Font Size:

10

“And then itwas just gone. It was there, and I turned around for a second and it was gone.” The sweet, frail elderly woman with her white hair in curlers beneath a floral scarf spread her fingers out and waved her hands like a magician doing a trick. “Poof!”

Asher was doing his best to pay attention to the report he was taking but he was having a difficult time concentrating. He couldn’t stop thinking about Ava Wells. More specifically his reaction to Ava Wells. His heart was still racing from the interaction and it had happened over four hours ago.

Clearing his throat, he asked, “And you said that it is a blue handbag?”

“That’s right, a blue handbag about this big.” The woman held her hand hovering about six inches above the counter before she turned her hands so that they made a box shape.

“And the last time you saw the purse, it was in the grocery cart,” he repeated what she’d just told him.

“That’s right. It was next to my blingy cup.” She reached out her hand as if she was going to grab it and her fingers grasped the air.

“Afternoon, Mrs. Dawes.” Eric stepped beside Asher at the front counter of the station. “How are you doing today?”

“Oh, Eric.” Mrs. Dawes’ face brightened when she saw the chief. She reached out and patted the chief’s hand and her bright blue eyes twinkled as she explained to Asher, “You know, I used to babysit this one. I changed his diapers and he had such a cute tushy.” Mrs. Dawes pinched her fingers together before pointing at the chief. “I betcha still do.”

The chief grinned, not seeming at all embarrassed about his cute tushy. “How’s Felix?”

“Oh, that rascal.” Mrs. Dawes wagged her finger. “He got up in the tree again, but I told him if he wasn’t a good boy the police were going to come get him and he came down.”

Eric grinned. “Good. What can we help you with today?”

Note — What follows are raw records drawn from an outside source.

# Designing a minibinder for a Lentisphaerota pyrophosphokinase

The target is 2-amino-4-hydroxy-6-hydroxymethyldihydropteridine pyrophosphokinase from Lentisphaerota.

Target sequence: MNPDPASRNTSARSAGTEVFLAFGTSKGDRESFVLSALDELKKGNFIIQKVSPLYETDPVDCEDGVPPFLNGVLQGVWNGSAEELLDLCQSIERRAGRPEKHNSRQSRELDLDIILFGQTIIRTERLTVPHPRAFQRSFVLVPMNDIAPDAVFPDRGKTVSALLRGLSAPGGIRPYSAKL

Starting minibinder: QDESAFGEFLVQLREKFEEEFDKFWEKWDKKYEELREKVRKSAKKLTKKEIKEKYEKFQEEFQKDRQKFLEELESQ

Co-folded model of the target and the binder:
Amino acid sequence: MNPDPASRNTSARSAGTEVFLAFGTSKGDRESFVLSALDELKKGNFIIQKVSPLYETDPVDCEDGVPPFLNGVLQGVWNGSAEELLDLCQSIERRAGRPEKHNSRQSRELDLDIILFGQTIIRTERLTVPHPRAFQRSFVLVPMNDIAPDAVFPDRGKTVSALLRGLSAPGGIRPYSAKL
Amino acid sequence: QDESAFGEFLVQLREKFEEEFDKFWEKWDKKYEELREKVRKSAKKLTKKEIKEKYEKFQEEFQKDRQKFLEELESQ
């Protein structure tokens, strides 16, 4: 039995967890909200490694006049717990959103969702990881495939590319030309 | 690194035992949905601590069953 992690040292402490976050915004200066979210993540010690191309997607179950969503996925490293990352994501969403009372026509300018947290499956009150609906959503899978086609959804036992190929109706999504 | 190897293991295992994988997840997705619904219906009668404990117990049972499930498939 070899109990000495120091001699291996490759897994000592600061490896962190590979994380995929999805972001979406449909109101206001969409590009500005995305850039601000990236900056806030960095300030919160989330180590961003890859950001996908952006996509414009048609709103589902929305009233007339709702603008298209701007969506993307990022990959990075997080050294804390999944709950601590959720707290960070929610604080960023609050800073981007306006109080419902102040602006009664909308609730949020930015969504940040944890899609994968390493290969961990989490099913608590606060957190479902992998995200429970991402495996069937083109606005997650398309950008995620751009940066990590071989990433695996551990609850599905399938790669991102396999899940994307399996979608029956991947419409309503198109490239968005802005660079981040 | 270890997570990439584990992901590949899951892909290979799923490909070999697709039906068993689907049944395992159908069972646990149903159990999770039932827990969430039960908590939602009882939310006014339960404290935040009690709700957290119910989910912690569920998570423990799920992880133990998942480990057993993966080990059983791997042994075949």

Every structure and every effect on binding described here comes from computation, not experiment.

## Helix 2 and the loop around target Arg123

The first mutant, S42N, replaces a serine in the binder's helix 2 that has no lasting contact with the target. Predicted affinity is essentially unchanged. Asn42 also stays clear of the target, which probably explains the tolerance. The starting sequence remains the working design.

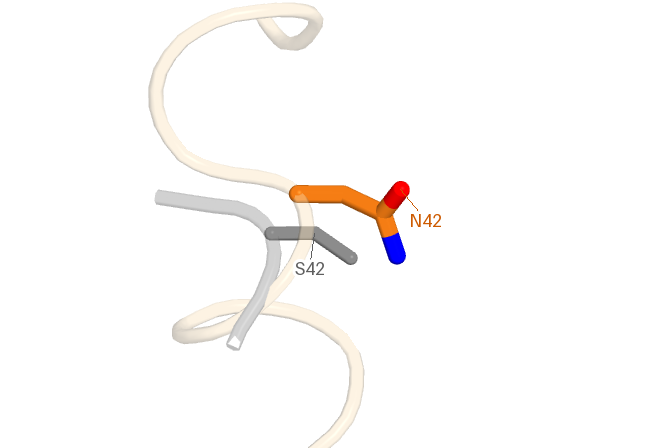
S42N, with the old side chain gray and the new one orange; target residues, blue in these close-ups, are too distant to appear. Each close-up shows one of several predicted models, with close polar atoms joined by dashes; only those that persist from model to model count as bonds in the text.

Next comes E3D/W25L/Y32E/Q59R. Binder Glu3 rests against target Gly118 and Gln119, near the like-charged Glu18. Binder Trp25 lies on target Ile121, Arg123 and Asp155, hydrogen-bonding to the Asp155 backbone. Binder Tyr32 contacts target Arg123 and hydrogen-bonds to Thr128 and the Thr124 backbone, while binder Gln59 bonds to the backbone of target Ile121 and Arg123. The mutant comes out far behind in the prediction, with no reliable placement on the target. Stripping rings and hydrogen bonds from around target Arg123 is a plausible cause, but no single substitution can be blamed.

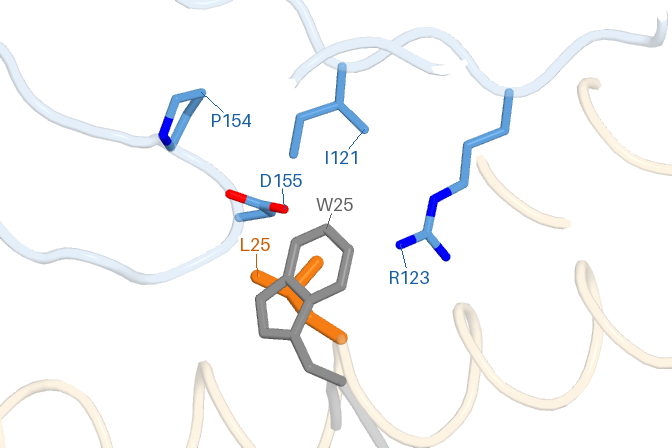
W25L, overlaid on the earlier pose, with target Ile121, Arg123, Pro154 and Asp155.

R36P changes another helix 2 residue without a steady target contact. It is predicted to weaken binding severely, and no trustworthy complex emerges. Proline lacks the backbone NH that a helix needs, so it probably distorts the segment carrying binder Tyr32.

“Well, now I was just telling this handsome young man that my purse was stolen. I was at the market and I set it in the buggy, I turned around for one second and when I looked back it was gone. Poof!”

“Did you check your house to see if maybe you left it there?” The chief suggested.

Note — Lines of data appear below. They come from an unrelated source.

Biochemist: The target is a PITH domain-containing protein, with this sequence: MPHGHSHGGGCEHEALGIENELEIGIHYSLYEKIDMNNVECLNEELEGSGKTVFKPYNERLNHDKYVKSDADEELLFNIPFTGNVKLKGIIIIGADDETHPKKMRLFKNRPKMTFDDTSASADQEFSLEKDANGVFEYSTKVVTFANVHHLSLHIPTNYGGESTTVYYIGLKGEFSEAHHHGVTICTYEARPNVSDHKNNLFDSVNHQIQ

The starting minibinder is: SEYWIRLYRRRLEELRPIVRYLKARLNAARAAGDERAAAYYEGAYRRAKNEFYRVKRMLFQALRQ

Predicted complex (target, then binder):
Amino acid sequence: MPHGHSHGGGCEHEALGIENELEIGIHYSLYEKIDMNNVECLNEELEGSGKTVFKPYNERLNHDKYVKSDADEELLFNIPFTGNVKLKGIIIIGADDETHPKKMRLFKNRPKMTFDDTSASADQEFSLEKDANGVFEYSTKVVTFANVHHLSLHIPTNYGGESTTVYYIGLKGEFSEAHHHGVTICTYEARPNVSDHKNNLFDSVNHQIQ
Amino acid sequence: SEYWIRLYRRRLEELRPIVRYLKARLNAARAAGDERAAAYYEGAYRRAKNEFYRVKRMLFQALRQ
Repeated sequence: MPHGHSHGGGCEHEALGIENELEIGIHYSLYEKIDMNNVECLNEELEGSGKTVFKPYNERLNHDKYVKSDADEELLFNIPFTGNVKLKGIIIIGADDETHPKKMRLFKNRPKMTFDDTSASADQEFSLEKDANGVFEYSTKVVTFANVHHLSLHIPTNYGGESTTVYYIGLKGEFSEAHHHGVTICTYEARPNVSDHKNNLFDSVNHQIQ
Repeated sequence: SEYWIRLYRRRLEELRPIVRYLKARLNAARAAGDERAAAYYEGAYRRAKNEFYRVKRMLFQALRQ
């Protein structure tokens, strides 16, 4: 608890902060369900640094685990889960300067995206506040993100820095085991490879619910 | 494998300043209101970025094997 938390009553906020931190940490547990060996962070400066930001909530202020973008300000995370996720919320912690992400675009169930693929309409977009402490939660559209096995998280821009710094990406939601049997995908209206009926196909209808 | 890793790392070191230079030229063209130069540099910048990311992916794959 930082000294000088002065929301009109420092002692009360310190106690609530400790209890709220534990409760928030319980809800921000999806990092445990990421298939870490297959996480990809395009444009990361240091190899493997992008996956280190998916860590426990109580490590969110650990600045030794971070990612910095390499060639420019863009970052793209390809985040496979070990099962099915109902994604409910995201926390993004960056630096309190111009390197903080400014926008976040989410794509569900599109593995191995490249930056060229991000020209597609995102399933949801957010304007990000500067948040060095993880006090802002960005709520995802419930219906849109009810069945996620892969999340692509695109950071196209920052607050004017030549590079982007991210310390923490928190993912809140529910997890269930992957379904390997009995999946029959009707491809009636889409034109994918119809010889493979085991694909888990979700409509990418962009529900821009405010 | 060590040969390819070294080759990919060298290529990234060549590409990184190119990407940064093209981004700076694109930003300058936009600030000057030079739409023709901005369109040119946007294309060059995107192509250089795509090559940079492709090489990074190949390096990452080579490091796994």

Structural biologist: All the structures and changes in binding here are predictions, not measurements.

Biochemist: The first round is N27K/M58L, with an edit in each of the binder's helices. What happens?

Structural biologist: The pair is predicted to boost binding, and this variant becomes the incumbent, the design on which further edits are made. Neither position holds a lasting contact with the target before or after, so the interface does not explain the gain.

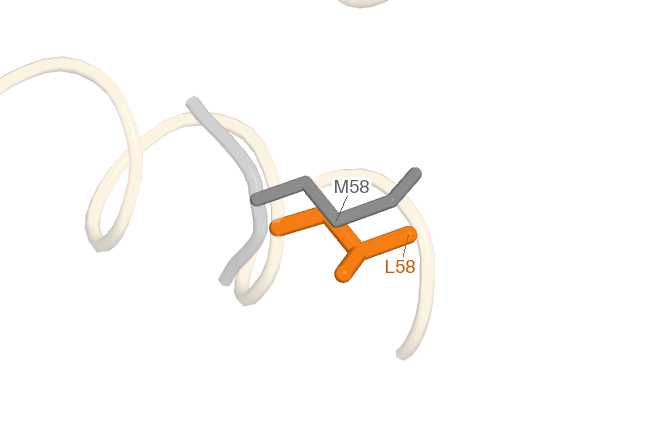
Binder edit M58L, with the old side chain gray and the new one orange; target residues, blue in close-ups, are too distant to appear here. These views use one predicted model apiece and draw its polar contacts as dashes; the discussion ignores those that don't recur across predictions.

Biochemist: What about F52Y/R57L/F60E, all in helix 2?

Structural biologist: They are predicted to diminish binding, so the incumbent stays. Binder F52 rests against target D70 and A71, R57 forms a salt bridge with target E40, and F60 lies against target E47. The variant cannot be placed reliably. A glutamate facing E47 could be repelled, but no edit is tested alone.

“Well, now, I know I brought it with me to the grocery store.”

“How about this, how about I have Officer Clemons run you home and you can check and see if it’s there. If not, he’ll swing you by the market and we can see if anyone’s turned it in.”

Asher watched the scene unfolding in front of him and couldn’t help but be amused by the small town-ness of it all. Hope Falls might not be as exciting as the precinct he worked for in the city, but it was charming as hell. Even his cold, black heart could see that.

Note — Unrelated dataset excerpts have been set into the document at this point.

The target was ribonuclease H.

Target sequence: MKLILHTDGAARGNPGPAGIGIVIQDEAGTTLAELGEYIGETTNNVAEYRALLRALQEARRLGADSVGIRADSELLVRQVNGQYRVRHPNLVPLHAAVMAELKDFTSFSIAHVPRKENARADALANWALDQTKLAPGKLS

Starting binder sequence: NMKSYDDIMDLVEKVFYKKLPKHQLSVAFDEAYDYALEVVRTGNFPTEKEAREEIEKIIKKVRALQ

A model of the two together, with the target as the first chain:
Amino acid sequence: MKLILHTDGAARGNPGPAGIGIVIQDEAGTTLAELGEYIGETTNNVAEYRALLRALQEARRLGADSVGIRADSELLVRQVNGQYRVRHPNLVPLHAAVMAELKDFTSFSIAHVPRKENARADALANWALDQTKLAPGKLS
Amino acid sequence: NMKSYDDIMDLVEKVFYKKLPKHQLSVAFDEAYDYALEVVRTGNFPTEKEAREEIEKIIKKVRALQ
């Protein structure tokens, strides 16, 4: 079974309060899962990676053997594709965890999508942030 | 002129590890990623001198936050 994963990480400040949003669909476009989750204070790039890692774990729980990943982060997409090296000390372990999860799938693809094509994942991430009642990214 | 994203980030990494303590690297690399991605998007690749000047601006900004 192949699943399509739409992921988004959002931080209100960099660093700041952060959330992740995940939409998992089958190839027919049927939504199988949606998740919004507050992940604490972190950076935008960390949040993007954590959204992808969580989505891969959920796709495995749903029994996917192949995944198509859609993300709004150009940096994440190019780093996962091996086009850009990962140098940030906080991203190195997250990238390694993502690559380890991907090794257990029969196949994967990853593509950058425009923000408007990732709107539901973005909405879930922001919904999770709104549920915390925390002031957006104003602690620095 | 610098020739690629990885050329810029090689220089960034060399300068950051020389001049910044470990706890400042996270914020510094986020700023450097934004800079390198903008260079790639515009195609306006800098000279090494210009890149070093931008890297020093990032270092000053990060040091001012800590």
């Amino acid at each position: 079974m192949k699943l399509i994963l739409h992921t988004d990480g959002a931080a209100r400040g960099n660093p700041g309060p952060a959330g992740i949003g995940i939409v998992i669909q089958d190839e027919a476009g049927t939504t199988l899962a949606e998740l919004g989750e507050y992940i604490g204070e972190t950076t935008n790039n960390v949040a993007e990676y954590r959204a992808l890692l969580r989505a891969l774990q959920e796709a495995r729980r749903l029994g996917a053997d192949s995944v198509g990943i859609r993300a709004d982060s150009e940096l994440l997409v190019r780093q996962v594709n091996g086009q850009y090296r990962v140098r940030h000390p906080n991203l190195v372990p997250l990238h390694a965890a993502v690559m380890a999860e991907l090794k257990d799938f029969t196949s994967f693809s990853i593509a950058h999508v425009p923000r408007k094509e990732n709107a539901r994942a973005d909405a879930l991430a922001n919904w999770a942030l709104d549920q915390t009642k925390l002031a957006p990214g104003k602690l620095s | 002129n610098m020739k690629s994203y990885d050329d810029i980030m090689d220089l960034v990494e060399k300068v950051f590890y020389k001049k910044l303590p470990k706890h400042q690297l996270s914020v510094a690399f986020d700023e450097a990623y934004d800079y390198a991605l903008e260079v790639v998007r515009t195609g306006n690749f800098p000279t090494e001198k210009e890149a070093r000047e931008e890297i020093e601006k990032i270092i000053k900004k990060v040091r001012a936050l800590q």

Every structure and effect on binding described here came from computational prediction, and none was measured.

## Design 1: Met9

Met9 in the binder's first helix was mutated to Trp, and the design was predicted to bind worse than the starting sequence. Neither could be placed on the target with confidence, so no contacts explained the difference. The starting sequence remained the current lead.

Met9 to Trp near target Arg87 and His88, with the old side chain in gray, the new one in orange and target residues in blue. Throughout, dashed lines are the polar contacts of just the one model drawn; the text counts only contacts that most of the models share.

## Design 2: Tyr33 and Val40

“Oh well, if you’re sure it’s no trouble.”

“No trouble at all Mrs. Dawes,” Chief Maguire assured her.

Asher watched as Clemons escorted Mrs. Dawes out to his cruiser, she was talking the entire way.

“Don’t worry about filling that out.” The chief nodded toward the paper Asher had been using to fill out Mrs. Dawes complaint. “It’s not necessary. She comes in a few times a week.”

“Does her cat get stuck in the tree a lot?”

The chief’s brows dipped in the center. “Mrs. Dawes doesn’t have a cat.”

“Oh, I thought...when you asked about Felix.”

“Felix is her husband. He goes up in the treehouse he built for their sons when they were young. He says he gets stuck up there, but I think he just needs to get away from Mrs. Dawes sometimes.”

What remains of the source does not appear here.